* [INSTRUCTIONS TO FOLLOW] Everything from the line holding "## Mutant 8: Trp51Lys" through the last line of the records should be repeated word for word, and pictures should be omitted.

==== TASK INPUT

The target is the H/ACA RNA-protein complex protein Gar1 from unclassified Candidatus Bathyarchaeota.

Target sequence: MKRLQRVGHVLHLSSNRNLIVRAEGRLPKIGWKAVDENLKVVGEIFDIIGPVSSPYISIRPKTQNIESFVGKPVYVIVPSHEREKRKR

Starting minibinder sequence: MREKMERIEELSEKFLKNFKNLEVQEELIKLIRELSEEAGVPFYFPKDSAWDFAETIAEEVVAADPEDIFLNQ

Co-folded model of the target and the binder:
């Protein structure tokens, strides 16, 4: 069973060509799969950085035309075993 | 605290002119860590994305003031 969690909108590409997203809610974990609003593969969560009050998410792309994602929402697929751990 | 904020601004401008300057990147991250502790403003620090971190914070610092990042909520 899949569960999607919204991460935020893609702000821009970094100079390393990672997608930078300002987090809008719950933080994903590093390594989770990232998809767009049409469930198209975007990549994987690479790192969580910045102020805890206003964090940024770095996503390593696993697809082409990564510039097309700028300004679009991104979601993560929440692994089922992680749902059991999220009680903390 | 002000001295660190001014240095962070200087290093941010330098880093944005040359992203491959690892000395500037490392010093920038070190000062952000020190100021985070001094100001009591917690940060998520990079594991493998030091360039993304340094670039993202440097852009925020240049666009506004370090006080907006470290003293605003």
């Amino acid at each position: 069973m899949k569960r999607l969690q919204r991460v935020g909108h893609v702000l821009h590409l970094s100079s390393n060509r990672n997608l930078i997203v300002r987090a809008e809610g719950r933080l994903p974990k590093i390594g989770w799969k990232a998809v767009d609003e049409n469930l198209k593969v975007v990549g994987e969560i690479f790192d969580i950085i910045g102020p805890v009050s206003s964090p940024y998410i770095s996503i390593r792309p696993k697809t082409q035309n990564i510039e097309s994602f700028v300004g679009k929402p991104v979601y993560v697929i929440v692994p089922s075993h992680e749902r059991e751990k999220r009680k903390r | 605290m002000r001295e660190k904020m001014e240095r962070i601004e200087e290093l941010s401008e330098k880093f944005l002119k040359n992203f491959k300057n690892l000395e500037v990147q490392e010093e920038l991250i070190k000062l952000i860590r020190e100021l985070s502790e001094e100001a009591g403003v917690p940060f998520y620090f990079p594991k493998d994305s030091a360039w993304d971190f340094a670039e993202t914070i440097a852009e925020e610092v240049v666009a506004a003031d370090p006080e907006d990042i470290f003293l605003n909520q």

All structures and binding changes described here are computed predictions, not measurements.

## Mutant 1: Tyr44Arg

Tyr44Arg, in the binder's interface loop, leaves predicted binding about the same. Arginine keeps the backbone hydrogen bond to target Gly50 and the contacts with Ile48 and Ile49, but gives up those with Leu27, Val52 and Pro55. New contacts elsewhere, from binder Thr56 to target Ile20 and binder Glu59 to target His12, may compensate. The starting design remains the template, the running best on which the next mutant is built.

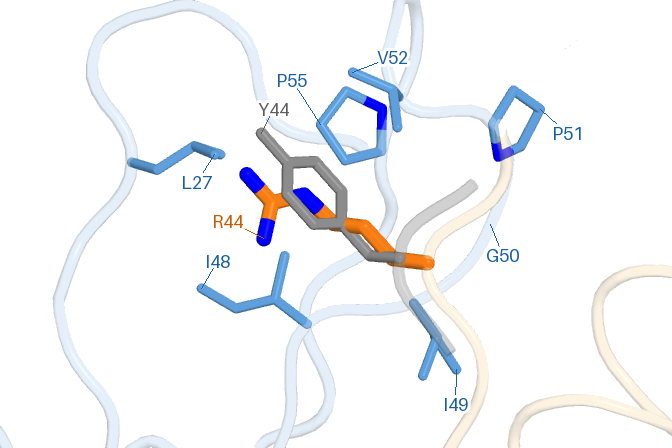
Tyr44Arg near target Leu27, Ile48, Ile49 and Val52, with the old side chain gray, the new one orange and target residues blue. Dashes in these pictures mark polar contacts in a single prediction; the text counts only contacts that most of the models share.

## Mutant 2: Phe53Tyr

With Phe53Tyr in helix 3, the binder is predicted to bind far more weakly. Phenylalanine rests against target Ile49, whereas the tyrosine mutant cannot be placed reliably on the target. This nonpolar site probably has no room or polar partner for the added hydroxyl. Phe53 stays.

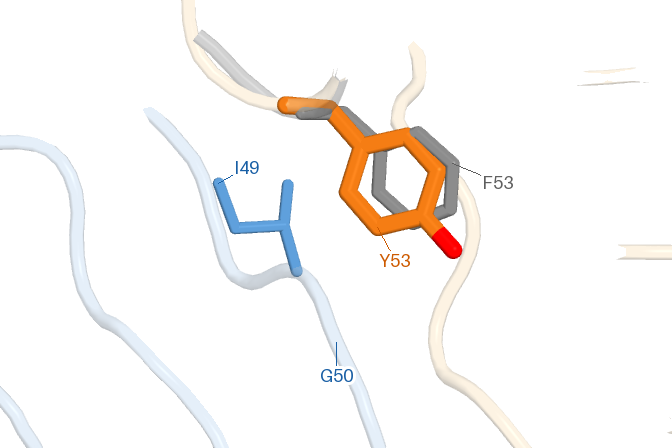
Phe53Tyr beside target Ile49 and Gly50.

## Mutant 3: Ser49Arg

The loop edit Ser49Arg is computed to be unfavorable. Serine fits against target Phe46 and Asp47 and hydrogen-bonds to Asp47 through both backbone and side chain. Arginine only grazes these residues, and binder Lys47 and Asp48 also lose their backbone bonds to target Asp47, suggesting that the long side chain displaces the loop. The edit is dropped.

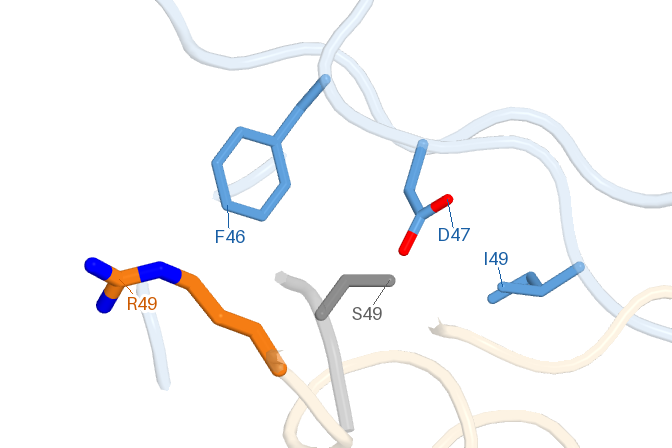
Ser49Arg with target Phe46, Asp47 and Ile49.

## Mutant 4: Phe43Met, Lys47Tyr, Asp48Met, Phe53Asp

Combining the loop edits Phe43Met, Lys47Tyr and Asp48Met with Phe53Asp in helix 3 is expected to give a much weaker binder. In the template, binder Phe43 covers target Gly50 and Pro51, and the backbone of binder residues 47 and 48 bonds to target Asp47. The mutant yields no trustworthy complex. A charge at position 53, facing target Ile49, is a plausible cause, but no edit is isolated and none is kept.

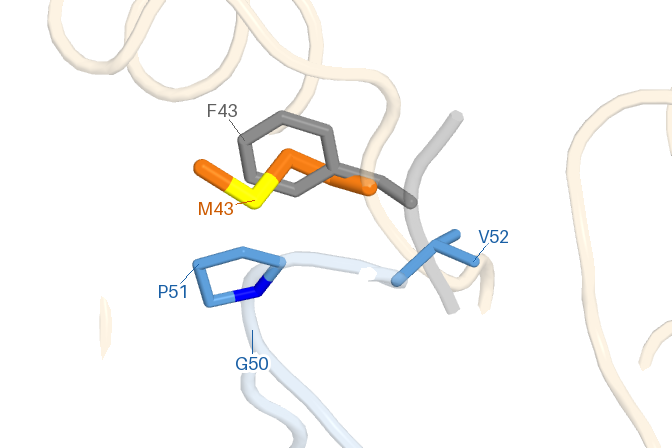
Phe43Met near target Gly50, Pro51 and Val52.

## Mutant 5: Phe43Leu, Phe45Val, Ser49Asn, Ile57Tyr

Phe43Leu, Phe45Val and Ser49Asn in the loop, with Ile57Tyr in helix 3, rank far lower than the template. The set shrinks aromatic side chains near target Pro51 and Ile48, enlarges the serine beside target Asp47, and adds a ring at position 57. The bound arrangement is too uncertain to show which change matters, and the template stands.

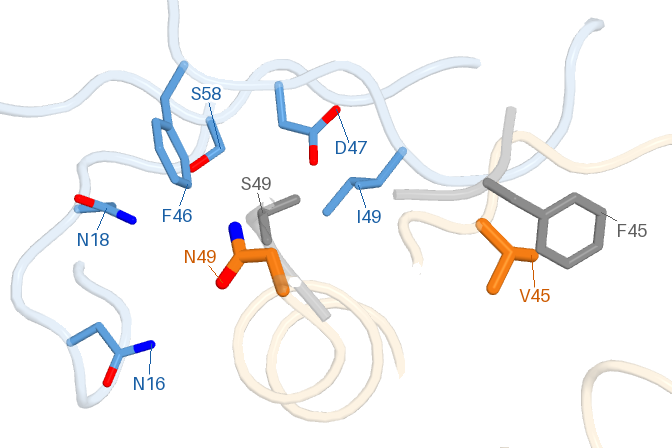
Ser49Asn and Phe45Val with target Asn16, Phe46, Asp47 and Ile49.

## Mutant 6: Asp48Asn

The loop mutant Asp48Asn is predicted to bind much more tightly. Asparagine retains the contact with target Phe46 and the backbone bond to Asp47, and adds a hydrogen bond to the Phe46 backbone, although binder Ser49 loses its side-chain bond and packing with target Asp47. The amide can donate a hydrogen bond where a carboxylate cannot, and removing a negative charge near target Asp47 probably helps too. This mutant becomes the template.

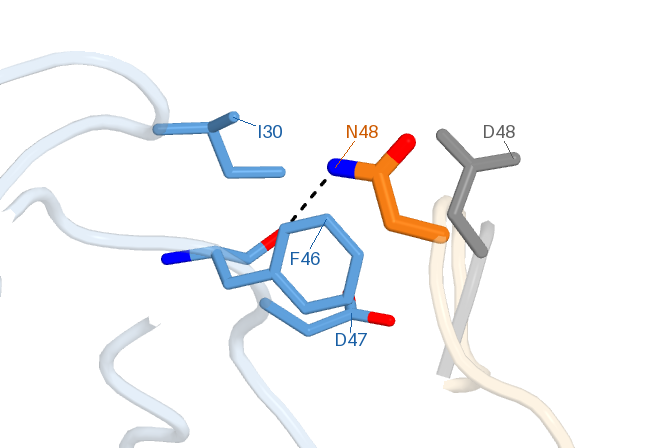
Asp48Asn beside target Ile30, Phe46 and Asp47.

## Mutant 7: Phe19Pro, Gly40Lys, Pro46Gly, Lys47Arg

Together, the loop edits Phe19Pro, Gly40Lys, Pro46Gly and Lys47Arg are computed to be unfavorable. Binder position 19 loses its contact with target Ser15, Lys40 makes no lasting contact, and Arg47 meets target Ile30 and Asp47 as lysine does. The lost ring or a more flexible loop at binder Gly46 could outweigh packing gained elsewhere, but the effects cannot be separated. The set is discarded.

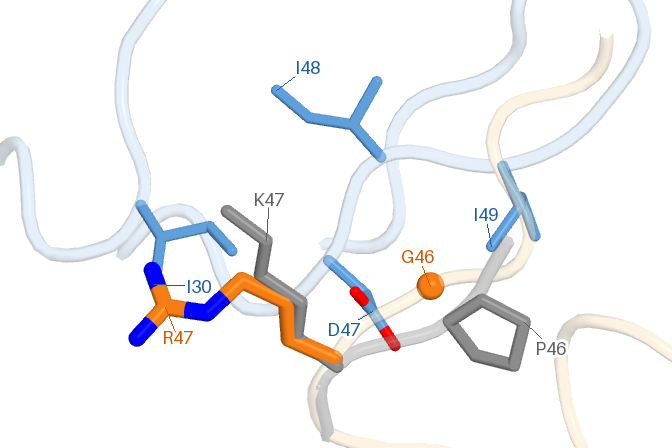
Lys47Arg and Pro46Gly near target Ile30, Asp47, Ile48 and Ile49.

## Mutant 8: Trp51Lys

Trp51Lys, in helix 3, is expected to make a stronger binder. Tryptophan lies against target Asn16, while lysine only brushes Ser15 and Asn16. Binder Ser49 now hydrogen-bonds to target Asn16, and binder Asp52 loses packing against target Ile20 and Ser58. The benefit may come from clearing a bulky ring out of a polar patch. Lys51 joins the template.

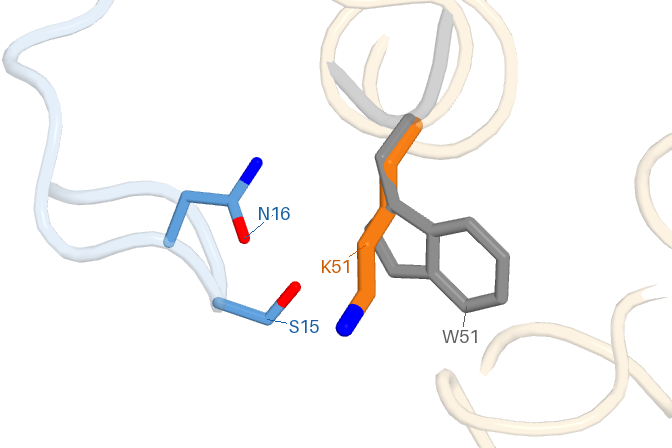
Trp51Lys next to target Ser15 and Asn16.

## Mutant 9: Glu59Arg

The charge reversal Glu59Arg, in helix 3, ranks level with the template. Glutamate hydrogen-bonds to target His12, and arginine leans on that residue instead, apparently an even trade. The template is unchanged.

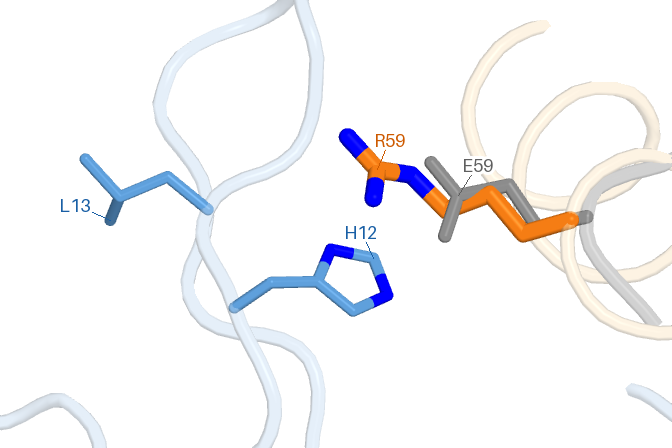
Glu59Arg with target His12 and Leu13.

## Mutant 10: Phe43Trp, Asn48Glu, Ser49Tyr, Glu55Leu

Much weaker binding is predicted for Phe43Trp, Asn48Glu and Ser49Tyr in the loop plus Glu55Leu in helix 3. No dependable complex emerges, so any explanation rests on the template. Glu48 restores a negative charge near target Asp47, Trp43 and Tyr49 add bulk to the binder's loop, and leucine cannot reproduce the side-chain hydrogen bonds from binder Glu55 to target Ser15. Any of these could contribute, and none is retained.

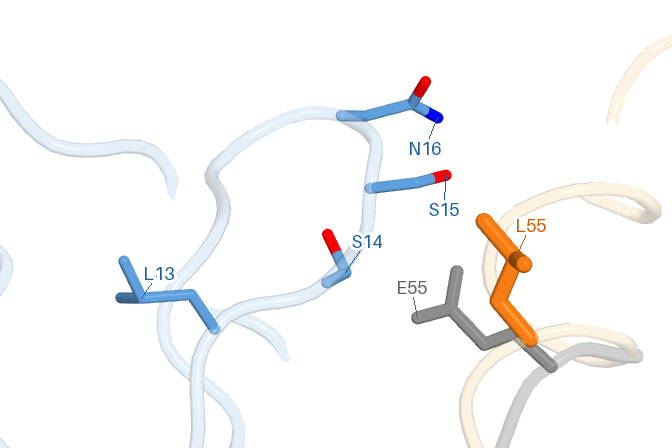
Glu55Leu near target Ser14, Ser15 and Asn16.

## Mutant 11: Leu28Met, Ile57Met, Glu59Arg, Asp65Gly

========

* [ANSWER BOX]
## Mutant 8: Trp51Lys

Trp51Lys, in helix 3, is expected to make a stronger binder. Tryptophan lies against target Asn16, while lysine only brushes Ser15 and Asn16. Binder Ser49 now hydrogen-bonds to target Asn16, and binder Asp52 loses packing against target Ile20 and Ser58. The benefit may come from clearing a bulky ring out of a polar patch. Lys51 joins the template.

Trp51Lys next to target Ser15 and Asn16.

## Mutant 9: Glu59Arg

The charge reversal Glu59Arg, in helix 3, ranks level with the template. Glutamate hydrogen-bonds to target His12, and arginine leans on that residue instead, apparently an even trade. The template is unchanged.

Glu59Arg with target His12 and Leu13.

## Mutant 10: Phe43Trp, Asn48Glu, Ser49Tyr, Glu55Leu

Much weaker binding is predicted for Phe43Trp, Asn48Glu and Ser49Tyr in the loop plus Glu55Leu in helix 3. No dependable complex emerges, so any explanation rests on the template. Glu48 restores a negative charge near target Asp47, Trp43 and Tyr49 add bulk to the binder's loop, and leucine cannot reproduce the side-chain hydrogen bonds from binder Glu55 to target Ser15. Any of these could contribute, and none is retained.

Glu55Leu near target Ser14, Ser15 and Asn16.

## Mutant 11: Leu28Met, Ile57Met, Glu59Arg, Asp65Gly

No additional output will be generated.